• [Exercise aim]:
After reading the entries below, copy word for word the lines from the first through the line containing "Here is the", and stop there.

Material for the task Start Marker

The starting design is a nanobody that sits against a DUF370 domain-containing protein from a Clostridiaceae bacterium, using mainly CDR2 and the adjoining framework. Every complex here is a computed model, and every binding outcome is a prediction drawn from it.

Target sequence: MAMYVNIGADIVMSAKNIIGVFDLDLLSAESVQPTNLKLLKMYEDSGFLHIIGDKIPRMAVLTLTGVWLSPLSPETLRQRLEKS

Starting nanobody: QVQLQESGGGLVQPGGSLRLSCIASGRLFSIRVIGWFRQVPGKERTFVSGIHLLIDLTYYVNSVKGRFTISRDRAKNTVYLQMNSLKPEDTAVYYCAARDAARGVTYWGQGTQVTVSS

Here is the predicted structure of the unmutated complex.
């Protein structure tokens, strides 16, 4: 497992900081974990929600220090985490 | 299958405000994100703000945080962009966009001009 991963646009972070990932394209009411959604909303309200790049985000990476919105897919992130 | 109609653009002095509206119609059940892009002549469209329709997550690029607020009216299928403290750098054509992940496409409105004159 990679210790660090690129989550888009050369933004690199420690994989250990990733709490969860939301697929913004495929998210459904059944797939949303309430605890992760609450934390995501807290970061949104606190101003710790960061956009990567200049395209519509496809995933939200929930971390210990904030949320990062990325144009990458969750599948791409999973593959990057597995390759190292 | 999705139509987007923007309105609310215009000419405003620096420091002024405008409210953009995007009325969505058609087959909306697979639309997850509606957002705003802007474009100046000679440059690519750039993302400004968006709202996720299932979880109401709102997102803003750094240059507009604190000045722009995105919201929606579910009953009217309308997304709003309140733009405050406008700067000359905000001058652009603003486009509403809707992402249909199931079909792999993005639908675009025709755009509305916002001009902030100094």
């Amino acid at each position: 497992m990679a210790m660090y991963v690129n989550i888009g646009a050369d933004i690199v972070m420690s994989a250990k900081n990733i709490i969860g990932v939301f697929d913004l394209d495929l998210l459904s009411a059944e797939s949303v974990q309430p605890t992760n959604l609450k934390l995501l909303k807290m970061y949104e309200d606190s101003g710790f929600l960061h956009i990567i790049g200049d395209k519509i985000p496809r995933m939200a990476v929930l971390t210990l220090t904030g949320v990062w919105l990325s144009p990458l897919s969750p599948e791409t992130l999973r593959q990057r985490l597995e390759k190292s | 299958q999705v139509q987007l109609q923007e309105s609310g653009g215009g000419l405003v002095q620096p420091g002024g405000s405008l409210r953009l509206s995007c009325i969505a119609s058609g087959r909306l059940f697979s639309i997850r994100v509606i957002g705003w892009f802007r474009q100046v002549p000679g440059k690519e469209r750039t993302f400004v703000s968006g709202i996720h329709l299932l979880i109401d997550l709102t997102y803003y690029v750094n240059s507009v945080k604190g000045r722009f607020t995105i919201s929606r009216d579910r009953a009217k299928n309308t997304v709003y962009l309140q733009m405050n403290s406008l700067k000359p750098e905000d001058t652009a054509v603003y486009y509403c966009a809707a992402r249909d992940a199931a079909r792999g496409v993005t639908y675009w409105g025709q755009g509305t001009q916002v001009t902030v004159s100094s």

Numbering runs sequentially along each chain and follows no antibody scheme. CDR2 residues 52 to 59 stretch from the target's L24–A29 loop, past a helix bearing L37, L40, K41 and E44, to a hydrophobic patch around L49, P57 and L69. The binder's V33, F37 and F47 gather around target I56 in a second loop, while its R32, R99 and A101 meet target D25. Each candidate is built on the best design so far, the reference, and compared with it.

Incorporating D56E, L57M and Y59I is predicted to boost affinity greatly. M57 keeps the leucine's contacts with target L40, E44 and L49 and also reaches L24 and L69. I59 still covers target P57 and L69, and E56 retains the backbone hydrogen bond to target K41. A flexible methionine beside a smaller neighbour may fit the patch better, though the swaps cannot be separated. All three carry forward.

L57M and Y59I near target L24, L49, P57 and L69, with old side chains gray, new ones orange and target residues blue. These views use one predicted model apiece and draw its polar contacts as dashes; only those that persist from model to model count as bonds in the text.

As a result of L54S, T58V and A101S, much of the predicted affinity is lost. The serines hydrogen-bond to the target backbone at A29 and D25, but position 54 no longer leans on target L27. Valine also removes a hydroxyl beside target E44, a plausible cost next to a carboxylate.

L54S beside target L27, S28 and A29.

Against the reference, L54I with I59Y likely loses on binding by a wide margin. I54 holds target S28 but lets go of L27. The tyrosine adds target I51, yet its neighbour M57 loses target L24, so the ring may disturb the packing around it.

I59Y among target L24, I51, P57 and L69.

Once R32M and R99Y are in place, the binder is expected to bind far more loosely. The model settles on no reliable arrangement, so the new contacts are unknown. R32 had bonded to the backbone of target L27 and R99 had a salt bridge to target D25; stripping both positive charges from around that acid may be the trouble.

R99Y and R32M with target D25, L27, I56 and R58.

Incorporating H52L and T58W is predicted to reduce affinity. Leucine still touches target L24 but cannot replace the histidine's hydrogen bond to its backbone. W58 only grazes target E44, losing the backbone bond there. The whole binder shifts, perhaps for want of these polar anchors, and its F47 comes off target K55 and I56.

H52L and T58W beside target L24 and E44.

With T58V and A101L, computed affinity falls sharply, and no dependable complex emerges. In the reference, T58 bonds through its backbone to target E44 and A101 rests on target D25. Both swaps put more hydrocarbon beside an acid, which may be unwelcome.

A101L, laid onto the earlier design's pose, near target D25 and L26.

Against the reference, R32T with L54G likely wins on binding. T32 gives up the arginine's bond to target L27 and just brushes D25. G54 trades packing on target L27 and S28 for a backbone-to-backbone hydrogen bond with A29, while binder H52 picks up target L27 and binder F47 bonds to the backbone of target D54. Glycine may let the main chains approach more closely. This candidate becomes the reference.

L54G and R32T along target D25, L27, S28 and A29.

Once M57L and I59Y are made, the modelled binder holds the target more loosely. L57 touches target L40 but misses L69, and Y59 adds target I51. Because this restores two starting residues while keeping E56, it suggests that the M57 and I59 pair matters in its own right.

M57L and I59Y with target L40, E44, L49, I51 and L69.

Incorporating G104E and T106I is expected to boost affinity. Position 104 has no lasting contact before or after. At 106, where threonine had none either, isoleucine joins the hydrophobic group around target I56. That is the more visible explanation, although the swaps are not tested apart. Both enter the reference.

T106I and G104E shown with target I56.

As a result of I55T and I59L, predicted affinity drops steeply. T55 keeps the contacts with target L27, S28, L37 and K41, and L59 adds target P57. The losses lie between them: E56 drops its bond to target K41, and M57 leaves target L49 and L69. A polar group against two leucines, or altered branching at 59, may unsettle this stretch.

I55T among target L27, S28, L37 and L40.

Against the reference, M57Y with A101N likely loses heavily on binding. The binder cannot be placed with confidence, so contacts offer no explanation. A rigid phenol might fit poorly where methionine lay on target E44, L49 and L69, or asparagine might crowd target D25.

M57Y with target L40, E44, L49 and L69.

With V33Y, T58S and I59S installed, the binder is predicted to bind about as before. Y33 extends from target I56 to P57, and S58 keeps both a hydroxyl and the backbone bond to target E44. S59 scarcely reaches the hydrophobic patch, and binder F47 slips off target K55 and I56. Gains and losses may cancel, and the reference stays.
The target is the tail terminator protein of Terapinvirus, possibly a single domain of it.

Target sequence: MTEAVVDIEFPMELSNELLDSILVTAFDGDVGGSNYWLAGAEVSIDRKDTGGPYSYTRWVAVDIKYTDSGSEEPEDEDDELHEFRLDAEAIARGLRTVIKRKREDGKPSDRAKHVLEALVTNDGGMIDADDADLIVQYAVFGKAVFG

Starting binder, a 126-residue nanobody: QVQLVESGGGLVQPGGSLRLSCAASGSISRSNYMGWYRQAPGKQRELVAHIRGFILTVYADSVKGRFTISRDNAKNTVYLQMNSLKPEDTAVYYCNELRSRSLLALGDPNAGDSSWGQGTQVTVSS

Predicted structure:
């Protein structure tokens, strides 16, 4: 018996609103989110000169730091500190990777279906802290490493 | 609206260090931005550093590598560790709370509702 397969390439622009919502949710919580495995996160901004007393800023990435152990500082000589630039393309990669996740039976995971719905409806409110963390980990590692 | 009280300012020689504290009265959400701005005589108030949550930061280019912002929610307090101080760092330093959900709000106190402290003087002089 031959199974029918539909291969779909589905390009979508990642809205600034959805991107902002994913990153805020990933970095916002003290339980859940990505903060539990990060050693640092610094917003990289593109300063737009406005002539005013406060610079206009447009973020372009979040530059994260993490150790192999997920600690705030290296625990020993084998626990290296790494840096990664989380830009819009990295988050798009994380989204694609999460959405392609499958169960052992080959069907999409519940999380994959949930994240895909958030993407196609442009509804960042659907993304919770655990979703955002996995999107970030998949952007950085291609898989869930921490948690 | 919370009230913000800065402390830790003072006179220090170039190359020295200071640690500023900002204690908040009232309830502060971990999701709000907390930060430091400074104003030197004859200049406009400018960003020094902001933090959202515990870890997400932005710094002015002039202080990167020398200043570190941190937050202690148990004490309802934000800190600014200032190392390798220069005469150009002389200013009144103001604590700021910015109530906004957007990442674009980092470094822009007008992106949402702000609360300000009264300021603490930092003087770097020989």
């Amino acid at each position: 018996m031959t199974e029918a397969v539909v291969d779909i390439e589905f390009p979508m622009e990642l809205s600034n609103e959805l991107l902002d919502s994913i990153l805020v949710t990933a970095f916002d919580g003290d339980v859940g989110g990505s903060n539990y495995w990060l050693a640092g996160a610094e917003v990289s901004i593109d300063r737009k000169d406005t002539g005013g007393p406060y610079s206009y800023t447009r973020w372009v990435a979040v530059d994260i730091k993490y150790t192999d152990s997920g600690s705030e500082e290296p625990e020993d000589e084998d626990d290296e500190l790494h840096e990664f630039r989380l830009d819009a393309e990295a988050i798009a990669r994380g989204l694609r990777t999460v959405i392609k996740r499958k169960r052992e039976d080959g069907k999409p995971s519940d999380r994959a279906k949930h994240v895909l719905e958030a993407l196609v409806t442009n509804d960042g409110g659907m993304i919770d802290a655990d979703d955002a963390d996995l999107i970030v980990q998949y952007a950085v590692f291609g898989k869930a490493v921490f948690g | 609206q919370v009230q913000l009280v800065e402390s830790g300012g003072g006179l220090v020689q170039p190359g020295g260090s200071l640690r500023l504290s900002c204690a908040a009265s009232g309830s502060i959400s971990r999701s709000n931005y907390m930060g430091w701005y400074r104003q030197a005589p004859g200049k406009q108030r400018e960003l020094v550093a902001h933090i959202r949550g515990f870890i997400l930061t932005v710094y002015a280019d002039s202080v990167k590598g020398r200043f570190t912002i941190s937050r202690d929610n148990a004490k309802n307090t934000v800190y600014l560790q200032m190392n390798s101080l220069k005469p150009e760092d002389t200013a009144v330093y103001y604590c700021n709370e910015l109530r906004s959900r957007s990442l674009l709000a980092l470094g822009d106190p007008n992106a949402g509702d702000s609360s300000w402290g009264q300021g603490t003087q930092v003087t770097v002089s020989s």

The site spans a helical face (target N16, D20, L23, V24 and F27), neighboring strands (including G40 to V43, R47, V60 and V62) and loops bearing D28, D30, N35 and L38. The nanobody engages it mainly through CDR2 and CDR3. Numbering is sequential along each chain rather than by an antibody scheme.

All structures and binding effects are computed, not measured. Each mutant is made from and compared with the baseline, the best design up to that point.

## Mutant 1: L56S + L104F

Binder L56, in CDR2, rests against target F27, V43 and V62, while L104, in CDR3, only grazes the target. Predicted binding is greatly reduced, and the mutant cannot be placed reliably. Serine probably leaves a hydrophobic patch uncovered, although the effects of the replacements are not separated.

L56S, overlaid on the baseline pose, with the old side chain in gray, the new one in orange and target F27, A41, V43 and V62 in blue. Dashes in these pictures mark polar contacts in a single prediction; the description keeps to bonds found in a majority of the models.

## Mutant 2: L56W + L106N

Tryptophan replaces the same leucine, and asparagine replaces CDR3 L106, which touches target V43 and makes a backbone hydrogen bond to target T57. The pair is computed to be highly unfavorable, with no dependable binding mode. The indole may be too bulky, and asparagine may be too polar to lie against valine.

Material for the task End Marker

• [Solution to the problem]:
The starting design is a nanobody that sits against a DUF370 domain-containing protein from a Clostridiaceae bacterium, using mainly CDR2 and the adjoining framework. Every complex here is a computed model, and every binding outcome is a prediction drawn from it.

Target sequence: MAMYVNIGADIVMSAKNIIGVFDLDLLSAESVQPTNLKLLKMYEDSGFLHIIGDKIPRMAVLTLTGVWLSPLSPETLRQRLEKS

Starting nanobody: QVQLQESGGGLVQPGGSLRLSCIASGRLFSIRVIGWFRQVPGKERTFVSGIHLLIDLTYYVNSVKGRFTISRDRAKNTVYLQMNSLKPEDTAVYYCAARDAARGVTYWGQGTQVTVSS

Here is the predicted structure of the unmutated complex.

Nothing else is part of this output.